So let’s keep this short. I’ll just talk about the most interesting part of my day and then I’m going to read or waste my time playing Guild Wars or watch a movie.
After the morning shift, Ryan and I went to Unpronounceable for some burritos and then back to my house. We packed up the shopping cart (yes, the one from last week) into the bed of my pickup truck and drove to the mall. While circling around the parking lot for a space behind the Sears entrance, some little kid pointed at the cart and started saying something to his mom. That was funny. For this operation, it was very fortunate for us that both of us were past mall employees, so we were both familiar with the service corridors. Ryan checked the door to the corridor that I wanted to use and it was open, like I thought it was. I parked, and we unloaded the cart. I wheeled it into the door, and down the empty hall. At the end, Ryan peeked out the door and I pushed the car out into the mall, which was much busier than I thought it would be for a Friday at three o’clock.

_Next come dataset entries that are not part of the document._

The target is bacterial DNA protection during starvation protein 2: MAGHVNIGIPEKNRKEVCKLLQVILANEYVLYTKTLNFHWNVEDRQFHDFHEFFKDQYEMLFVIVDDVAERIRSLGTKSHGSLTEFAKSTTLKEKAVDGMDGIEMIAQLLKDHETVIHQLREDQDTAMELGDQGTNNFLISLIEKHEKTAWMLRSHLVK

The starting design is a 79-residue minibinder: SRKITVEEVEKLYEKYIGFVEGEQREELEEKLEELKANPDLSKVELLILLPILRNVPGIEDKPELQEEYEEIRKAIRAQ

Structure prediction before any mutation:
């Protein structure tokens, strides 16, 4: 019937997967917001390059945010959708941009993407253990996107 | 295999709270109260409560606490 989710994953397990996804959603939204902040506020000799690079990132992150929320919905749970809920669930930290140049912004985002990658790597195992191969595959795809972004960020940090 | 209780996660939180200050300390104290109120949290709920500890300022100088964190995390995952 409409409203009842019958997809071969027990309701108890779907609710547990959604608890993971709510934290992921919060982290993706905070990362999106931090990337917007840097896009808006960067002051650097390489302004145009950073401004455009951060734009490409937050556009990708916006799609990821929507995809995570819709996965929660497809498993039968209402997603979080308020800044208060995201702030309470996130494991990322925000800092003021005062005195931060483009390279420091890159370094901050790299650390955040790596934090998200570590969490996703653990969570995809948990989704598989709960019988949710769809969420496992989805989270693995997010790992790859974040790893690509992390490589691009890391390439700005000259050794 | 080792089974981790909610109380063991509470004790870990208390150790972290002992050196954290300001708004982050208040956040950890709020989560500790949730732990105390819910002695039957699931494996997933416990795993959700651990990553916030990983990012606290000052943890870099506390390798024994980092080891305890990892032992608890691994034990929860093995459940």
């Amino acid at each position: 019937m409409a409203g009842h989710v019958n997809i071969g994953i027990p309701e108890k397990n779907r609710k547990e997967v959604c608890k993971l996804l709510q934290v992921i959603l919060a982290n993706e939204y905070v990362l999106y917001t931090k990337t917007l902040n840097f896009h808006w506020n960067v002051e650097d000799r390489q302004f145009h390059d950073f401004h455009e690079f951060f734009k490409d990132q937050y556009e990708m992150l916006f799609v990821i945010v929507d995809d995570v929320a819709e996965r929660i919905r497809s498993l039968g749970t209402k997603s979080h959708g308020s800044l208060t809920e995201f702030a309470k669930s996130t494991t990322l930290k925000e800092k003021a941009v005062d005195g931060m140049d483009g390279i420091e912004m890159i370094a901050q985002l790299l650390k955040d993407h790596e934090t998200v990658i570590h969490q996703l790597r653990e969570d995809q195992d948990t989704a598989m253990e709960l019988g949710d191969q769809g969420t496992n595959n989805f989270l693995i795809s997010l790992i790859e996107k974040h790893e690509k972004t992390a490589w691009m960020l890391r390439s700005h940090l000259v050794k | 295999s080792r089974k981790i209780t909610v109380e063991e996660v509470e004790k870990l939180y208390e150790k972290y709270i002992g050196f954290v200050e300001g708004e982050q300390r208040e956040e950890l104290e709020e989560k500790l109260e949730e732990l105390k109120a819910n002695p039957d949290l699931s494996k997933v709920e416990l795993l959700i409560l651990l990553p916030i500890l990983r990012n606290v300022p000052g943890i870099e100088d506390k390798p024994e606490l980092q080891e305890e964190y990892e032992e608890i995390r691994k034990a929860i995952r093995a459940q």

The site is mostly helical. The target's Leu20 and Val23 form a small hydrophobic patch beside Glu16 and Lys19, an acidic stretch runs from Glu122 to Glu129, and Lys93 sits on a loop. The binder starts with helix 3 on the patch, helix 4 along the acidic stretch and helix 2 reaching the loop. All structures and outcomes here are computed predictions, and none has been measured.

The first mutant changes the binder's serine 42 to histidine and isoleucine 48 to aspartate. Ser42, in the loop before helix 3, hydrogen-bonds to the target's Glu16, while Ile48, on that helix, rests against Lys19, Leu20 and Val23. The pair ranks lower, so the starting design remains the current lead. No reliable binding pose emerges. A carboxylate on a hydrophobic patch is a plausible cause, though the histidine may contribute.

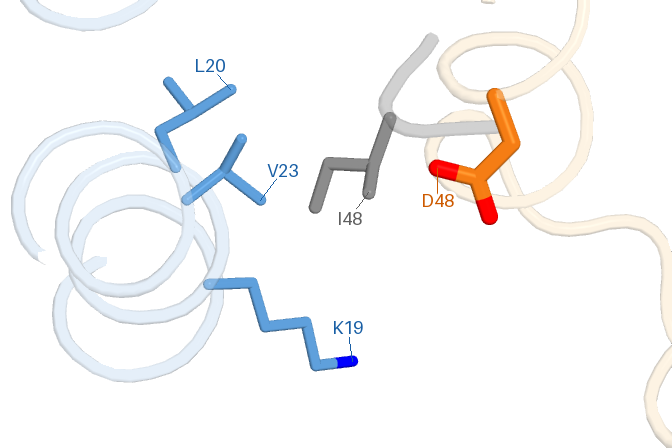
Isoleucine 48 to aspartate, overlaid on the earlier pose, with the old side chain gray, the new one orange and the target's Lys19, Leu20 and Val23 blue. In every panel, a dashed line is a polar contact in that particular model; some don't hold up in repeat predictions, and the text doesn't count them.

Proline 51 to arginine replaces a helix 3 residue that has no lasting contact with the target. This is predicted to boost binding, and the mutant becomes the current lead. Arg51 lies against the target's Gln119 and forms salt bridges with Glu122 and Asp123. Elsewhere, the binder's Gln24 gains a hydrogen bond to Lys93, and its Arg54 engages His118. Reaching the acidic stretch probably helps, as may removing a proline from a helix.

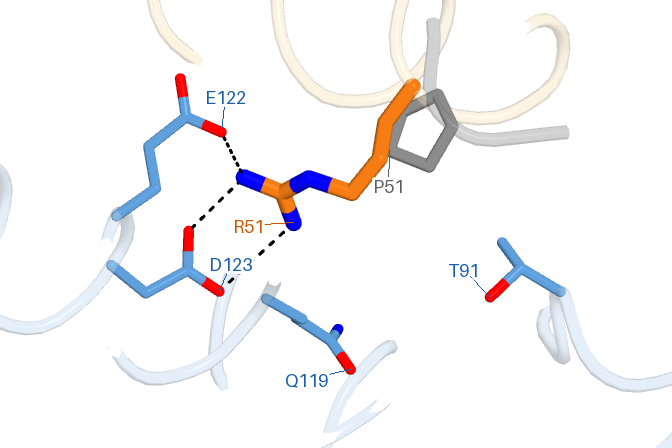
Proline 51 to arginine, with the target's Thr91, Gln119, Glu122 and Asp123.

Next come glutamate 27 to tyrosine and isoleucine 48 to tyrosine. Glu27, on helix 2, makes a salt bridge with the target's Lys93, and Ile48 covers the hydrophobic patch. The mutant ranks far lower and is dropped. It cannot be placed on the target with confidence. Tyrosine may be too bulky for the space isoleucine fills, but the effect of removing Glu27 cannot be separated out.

On the way to the mall I had told Ryan that I suspected that not many people would give me a second look. For those of you who are unfamiliar with the majority of America’s malls, the malls don’t have shopping carts, and if they do, chances are you don’t have run of the mall, just in the store that has them. I was right. There was only one exception, aside from the little kid, who noticed there was a shopping cart. I tried my hardest not to look at anyone while I pushed the cart through the mall like I was shopping at Krogers, but I’m pretty darn sure that I was right. Ryan would later tell me that it didn’t seem like anyone was noticing.
I had wanted to leave the cart in the food court, which is the highest traffic part of the mall, and by the Wendy’s which is the farthest part in of the food court. I think I did a pretty good job of keeping a straight face until I got close to a table full of girls who realized that the Emperor was naked. They cracked up laughing so hard, and it messed me up, and I lost it. I kept my pace leisurely even then, not too fast, not too slow. Fast enough to get the job done, but not too fast as to look like I was scared or to draw undue attention.
At Wendy’s there is a condiment stand, where you get your straws and your ketchup and so forth, I had forgotten it was there, but decided that it would serve as a perfect neighbor for my shopping cart. Parking it right next to the stand. Turning around I had realized that Ryan wasn’t right behind me. That freaked me out a bit, since I thought he was behind me, and now I wasn’t sure what I was supposed to do as an exit procedure. I looked around and saw him on the far side of the food court with a giant laughing grin on his face. I bee-lined for him and we walked. In front of Auntie Anne’s Stupid Pretzel Shop the lone ranger of the mall security force walked past us. I braced myself for the run I was prepared to take.
Here is why I was planning on running: because it’d have made it a lot more fun to run from the mall cop. That’s all. Not because I was scared, or freaked out, or afraid of some sort of legal repercussions or because I’d be banned from the mall. A good dash from mall security would have made this endeavor so much more fun. But he didn’t stop us, he probably didn’t even know about the cart yet.
We walked through Sears and back to the truck. Laughing all the way.